AN EXPERIMENTAL AND FIELD-BASED APPROACH TO MICROVERTEBRATE BONEBED TAPHONOMY IN THE JUDITH RIVER FORMATION OF NORTH-CENTRAL MONTANA

The Campanian Judith River Formation of north-central Montana preserves abundant concentrations of small compact bones and bone fragments, teeth, and scales of aquatic and terrestrial vertebrates, including dinosaurs, crocodiles, turtles, mammals, amphibians, and fish. These types of fossil localities, which are commonly referred to as “microvertebrate bonebeds” or “microsites,” are often used to reconstruct aspects of vertebrate paleoecology. However, their origins are in many cases relatively poorly understood. What physical, chemical, and/or biological factors promote the recurrent accumulation of small physicochemically resistant vertebrate elements, and what environments in the terrestrial and marine realms are most conducive to their preservation?

This study explores the origins of vertebrate microfossil bonebeds in the Judith River Formation using a combination of field and experimental data.

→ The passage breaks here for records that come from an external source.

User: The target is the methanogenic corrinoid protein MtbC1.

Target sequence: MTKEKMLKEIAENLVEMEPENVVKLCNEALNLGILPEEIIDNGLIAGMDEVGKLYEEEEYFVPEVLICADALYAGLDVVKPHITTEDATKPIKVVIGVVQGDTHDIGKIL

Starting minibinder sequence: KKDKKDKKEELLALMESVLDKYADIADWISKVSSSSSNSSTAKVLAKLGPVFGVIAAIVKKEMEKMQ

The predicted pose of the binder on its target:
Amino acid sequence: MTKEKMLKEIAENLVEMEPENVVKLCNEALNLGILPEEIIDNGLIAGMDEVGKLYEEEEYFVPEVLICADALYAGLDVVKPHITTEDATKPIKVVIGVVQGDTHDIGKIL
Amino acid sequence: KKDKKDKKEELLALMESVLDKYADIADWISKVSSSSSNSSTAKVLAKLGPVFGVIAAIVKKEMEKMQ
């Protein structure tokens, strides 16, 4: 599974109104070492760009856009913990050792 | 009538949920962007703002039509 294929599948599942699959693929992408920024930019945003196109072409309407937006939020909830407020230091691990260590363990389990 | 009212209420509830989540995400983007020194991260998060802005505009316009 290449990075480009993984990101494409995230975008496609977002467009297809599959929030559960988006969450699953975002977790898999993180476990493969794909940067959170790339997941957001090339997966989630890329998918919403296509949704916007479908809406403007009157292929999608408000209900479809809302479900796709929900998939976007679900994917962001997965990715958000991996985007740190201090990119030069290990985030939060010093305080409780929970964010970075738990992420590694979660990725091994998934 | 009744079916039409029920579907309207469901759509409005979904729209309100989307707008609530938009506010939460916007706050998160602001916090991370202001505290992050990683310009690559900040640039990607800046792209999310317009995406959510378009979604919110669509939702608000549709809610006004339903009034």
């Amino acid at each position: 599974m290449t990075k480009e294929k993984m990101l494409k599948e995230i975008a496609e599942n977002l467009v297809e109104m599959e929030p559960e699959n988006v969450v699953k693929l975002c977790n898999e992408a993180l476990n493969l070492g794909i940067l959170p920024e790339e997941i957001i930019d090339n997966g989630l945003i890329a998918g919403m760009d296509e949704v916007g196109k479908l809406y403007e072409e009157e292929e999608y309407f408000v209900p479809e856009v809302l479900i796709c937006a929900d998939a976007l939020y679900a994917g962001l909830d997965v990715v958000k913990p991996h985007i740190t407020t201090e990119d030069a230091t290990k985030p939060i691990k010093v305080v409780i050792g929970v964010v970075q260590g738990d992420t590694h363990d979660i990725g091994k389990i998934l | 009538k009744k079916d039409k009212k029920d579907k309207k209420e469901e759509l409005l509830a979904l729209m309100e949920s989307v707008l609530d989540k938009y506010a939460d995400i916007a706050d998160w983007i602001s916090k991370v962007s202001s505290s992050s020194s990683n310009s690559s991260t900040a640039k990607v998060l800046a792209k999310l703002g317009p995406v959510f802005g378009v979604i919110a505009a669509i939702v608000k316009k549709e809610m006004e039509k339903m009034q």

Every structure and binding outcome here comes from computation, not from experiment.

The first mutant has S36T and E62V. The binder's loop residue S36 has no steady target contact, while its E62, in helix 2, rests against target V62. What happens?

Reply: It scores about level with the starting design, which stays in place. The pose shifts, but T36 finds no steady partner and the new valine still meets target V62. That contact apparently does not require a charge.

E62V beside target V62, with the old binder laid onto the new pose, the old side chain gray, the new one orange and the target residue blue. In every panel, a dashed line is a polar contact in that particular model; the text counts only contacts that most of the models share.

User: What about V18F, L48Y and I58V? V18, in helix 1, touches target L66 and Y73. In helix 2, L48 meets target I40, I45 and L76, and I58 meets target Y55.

Two types of fossil bone concentrations were studied in the field: low-energy pond/lake deposits (herein referred to as Type I deposits) and channel-lag deposits (herein referred to as Type II deposits). Fossils are generally dispersed throughout Type I deposits (which preserve <1% bone by volume), but are usually confined to discrete lenses and layers in Type II deposits (which can yield up to 3% bone by volume). Bones recovered from both types of locality are similar in shape, rounding, and surface features, but differ in degree of sorting (Type II concentrations are better sorted). In flume experiments, an active flow was directed through sediment beds with known background bone concentrations (0.1%, 1%, 10% by volume). Secondary concentrations formed in all three experiments. The coarse bone fraction was minimally transported, while the fine fraction was winnowed to distal parts of the flume. Preliminary analyses indicate Type II deposits may be derived from pre-existing Type I deposits based on: (1) overall similarity of fossil material, (2) trends in sorting (which are consistent with fluvial reworking), and (3) formation and downstream fining of secondary concentrations in flume experiments.